(What you should do)
Only a number is wanted: how many lines in these records contain the word "minibinder"?

::: Extracted data :::

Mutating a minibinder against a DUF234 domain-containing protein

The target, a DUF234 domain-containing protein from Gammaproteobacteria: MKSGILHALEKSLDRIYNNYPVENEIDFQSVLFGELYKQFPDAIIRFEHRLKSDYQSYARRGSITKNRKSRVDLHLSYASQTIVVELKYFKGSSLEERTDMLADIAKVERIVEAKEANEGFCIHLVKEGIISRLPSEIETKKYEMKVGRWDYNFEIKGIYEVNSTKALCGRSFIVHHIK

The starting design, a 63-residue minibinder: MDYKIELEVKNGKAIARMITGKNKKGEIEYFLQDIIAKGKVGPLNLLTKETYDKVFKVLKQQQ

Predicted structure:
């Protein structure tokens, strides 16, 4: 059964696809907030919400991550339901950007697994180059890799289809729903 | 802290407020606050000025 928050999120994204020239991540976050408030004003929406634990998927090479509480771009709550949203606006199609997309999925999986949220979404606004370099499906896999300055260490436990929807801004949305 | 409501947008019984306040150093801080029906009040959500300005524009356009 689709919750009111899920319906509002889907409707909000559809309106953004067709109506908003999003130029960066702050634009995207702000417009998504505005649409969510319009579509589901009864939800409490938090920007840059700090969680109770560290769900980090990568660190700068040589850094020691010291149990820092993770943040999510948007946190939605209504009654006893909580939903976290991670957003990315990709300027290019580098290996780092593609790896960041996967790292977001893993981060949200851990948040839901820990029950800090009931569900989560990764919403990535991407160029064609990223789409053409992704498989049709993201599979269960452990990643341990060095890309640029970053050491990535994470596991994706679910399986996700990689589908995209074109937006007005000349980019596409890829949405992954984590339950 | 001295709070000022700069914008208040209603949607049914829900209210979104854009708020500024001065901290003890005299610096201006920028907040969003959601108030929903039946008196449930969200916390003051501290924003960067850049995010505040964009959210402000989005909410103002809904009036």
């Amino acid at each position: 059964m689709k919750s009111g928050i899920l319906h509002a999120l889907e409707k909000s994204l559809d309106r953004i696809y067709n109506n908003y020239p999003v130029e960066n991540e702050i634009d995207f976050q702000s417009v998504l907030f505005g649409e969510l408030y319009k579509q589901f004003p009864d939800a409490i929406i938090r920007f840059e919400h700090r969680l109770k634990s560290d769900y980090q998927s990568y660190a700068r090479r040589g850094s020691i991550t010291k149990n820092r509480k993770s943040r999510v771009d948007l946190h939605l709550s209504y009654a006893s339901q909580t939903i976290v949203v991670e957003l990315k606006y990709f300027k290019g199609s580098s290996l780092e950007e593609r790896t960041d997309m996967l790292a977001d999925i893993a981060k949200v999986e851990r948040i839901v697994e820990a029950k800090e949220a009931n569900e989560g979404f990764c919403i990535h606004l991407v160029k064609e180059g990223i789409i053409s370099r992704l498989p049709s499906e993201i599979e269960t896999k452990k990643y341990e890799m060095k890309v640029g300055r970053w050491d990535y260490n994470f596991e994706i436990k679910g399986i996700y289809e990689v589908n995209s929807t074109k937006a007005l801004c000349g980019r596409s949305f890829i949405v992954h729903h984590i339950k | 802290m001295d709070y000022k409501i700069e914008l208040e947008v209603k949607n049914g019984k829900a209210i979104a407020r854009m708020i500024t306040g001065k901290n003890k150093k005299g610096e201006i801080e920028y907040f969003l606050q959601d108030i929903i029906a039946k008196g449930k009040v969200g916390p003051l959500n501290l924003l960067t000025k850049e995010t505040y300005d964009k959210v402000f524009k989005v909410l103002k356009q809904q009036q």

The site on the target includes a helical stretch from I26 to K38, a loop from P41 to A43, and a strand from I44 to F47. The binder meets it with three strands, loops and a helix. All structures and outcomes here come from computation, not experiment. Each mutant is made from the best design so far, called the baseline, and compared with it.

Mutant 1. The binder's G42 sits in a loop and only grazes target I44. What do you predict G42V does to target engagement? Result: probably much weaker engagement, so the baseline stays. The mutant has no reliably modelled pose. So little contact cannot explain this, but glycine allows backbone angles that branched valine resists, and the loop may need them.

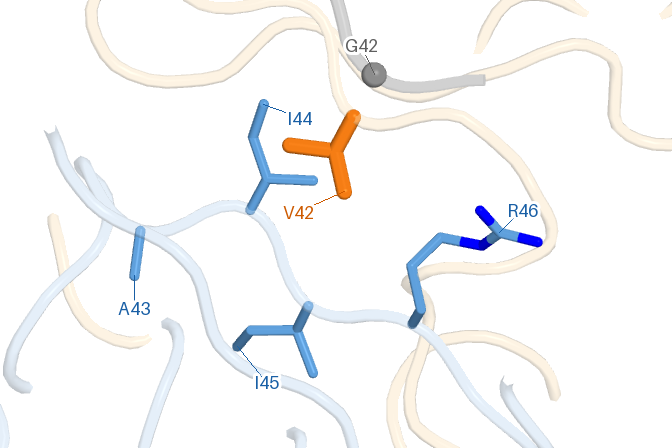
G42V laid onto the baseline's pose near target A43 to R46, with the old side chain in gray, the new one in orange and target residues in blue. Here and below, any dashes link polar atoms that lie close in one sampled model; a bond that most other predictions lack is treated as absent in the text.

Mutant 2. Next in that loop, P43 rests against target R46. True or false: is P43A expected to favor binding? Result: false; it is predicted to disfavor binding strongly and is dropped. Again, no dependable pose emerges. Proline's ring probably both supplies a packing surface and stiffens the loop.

:::

(Solution)
2